Monday, March 30, 2009

The one with the glint in his eye

I walk up to to him. "So, I made this bet that I would get your number..."

"Just a sec"

I watched in part amusement as he scrambled for a pen and wrote his name and number on the back of a coaster. He had that jackpot combination of lush lips and mischievous eyes – the ones I usually go for. Damn.

"So, I'll call you tomorrow?"

"Was that part of the bet?"

I smile and walk away.

I really should have left it there. I would not have called him anyway. It could have been one of many 'How I met..." stories I've started to collect. But I didn't.

---

I was in this bar, feeling completely fabulous and out with my gay friends and plenty of free drinks. I was wearing the shortest black dress I owned, thinking it was a safe bet going to a gay party. Since we spent a lot of time planted firmly in front of the bar, I started to notice the people around me. J looked up the very moment I glanced at him and our eyes lock. I pointed him out to my friends. "Very cute! Go for it, girl!" R says. "Whoa there," I laugh. He did have really nice eyes.

---

Half an hour later I head back in to get more drinks. I see him in a corner talking to someone. I walk over and before I say anything he pulls me aside. "So do you come here often?" I ask. He laughs at the irony of my question. "So, tell me more," he implores, half pinning me against the wall. The conversation was a brief, concise exchange of words:

What do you do? Photographer, I say. Why are u here? Gay friends, free drinks, why not? So about that bet, it was just a bet? Maybe, maybe not. How old are you? I'm old enough to get into this bar. Your turn, he says.

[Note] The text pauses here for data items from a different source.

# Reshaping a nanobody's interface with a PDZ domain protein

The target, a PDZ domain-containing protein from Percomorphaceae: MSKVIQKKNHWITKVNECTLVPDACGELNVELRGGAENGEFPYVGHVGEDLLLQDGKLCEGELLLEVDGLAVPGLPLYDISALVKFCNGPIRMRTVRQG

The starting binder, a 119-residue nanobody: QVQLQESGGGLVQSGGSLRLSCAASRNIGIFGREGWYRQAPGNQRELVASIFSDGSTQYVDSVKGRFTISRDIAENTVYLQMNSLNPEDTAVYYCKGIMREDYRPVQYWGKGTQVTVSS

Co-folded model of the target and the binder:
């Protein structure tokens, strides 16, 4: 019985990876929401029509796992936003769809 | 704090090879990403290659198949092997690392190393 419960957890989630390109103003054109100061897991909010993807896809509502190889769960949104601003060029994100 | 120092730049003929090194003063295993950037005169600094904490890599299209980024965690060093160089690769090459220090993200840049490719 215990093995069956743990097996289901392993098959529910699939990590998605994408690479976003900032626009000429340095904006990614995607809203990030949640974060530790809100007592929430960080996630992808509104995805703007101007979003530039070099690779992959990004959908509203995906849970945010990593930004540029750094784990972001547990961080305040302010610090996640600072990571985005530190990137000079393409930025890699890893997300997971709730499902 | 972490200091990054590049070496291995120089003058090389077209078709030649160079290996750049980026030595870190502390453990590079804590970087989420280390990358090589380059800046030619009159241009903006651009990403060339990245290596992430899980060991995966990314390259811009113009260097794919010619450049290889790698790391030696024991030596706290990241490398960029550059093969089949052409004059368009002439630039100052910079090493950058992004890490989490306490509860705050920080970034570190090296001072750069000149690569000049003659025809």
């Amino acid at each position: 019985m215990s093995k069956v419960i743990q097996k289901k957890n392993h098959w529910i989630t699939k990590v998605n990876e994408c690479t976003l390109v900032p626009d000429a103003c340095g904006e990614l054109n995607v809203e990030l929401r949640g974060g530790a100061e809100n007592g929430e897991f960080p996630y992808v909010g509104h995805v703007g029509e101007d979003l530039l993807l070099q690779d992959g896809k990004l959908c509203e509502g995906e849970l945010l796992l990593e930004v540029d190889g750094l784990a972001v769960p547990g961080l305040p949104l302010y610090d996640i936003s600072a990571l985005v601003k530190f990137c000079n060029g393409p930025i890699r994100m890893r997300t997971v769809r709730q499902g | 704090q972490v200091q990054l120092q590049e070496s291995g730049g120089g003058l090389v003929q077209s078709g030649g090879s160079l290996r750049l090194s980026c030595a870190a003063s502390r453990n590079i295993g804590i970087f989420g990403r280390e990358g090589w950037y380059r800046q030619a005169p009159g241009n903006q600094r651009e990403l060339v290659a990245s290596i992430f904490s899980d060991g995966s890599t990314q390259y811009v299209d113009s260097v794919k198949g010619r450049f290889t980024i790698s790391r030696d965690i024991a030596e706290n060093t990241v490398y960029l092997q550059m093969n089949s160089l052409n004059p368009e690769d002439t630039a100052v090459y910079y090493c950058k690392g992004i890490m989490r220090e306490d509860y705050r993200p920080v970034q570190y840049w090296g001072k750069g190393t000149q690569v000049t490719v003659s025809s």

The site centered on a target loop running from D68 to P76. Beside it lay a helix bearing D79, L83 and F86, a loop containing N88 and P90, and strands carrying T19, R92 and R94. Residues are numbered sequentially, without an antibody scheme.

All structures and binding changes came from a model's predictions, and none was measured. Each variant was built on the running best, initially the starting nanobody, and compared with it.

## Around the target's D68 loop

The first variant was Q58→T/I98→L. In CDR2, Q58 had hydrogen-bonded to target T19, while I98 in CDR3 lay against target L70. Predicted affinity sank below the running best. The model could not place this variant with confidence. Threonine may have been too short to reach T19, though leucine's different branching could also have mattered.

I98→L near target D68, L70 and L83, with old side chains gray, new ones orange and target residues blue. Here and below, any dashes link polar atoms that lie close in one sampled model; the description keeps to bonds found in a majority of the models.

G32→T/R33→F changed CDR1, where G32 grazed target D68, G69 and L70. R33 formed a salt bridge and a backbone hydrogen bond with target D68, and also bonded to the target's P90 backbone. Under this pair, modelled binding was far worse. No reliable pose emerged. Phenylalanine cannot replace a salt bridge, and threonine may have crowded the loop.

How old are you? He grins. Single? Yes. Gay? No. What do you like doing? Sex. I like having sex. Lots of it. [Fuck. He plays the pocket aces I was holding on for later. I was hard to refrain from expressing my surprise but I manage, barely] That's cool.. sex is good, I nod, deciding what to do next but he makes that decision for me, heading off to get us more drinks.

I glance over at my friends, who seemed to be having a good enough time without me. R makes a seemingly vague gesture at me, I know he means it's time for me to hook in. I wink back at R. When did all this become a game? When did I decide that I was such a cynic? J came across as pretty cynical himself. I have to be on my toes for this one, I remember thinking. The G&Ts were kicking in so I switch to cocky and funny mode, the one that comes easiest. Put yourself down a little, it lowers defenses. Put the other person down a little, it makes them work harder. J comes back with another G&T for me, and we flirt for another half hour. I think he was impatient to leave. With me. So he sorts of tows me along while we talk, and soon we were out on the street. We walk for about a block and stop in front of a church.

"So are you going to give me your number?" His face was right in front of mine. He was even better looking up close. "I'm supposed to call you tomorrow," I replied. He slides his left hand down the small of my back and pulls me to him. He looked incredibly gorgeous under the street lights. And then I took a deep breath.. it was now or never. I lean in for a kiss. He moves away. I pull back a little, raising one eyebrow. "OK," I grin, "That wasn't exactly part of the plan." I search for something to say but the G&Ts were really kicking in. It was hard to think on my feet. This up close. He stares at me for a moment. "Are you really going to call me tomorrow, or would you wake up and conveniently forget you had my number?" "I said I would," I whisper back. "Promise me you will, and I will kiss you."

Sigh. If there is one thing I dislike more than being told what to do, it's being given a kind of ultimatum. I pull away. The moment was gone. "I'll call you tomorrow." I blow him a kiss and walk off, back to my friends who were just about to leave the bar. It was late. I was tired.

"So what happened with J there?" R asks when I return. I give him a brief rundown. "Straight men. Hopeless. Honey, you got game. He just doesn't know the rules." He rolls his eyes. "I enjoyed the flirting so much more! I should have left it at that." I sigh.

I really should have left it at the bar.

What are the rules anyway? Who makes these rules? I have no idea. People write books about these things. People trawl forums, dedicate hours writing and reading field reports on this subject. Some do it as a profession. But I really have no idea.

On the way back, I felt a little bad walking off. I really did. This is why I would never call myself a PUA; I had a conscience. And many good friends who don't do too well with women. So I sent him a text: I am apparently going to call you tomorrow. When is your day off? He replies, at 2AM: So why didn't you take me home again?

I gave the most honest answer I could think of: Taking you home just because I think you're cute would be completely shallow of me.

It sounds kind of lame. I know. Problem was, I wasn't new to this whole pick up thing. I have no problems with my approach. I have, over time, perfected my opening. My cold reading has never failed me and I'm good at improvisation. My only flaw is closing. I can never close. I have never closed.

But just because I can't doesn't make these encounters any less fun, right?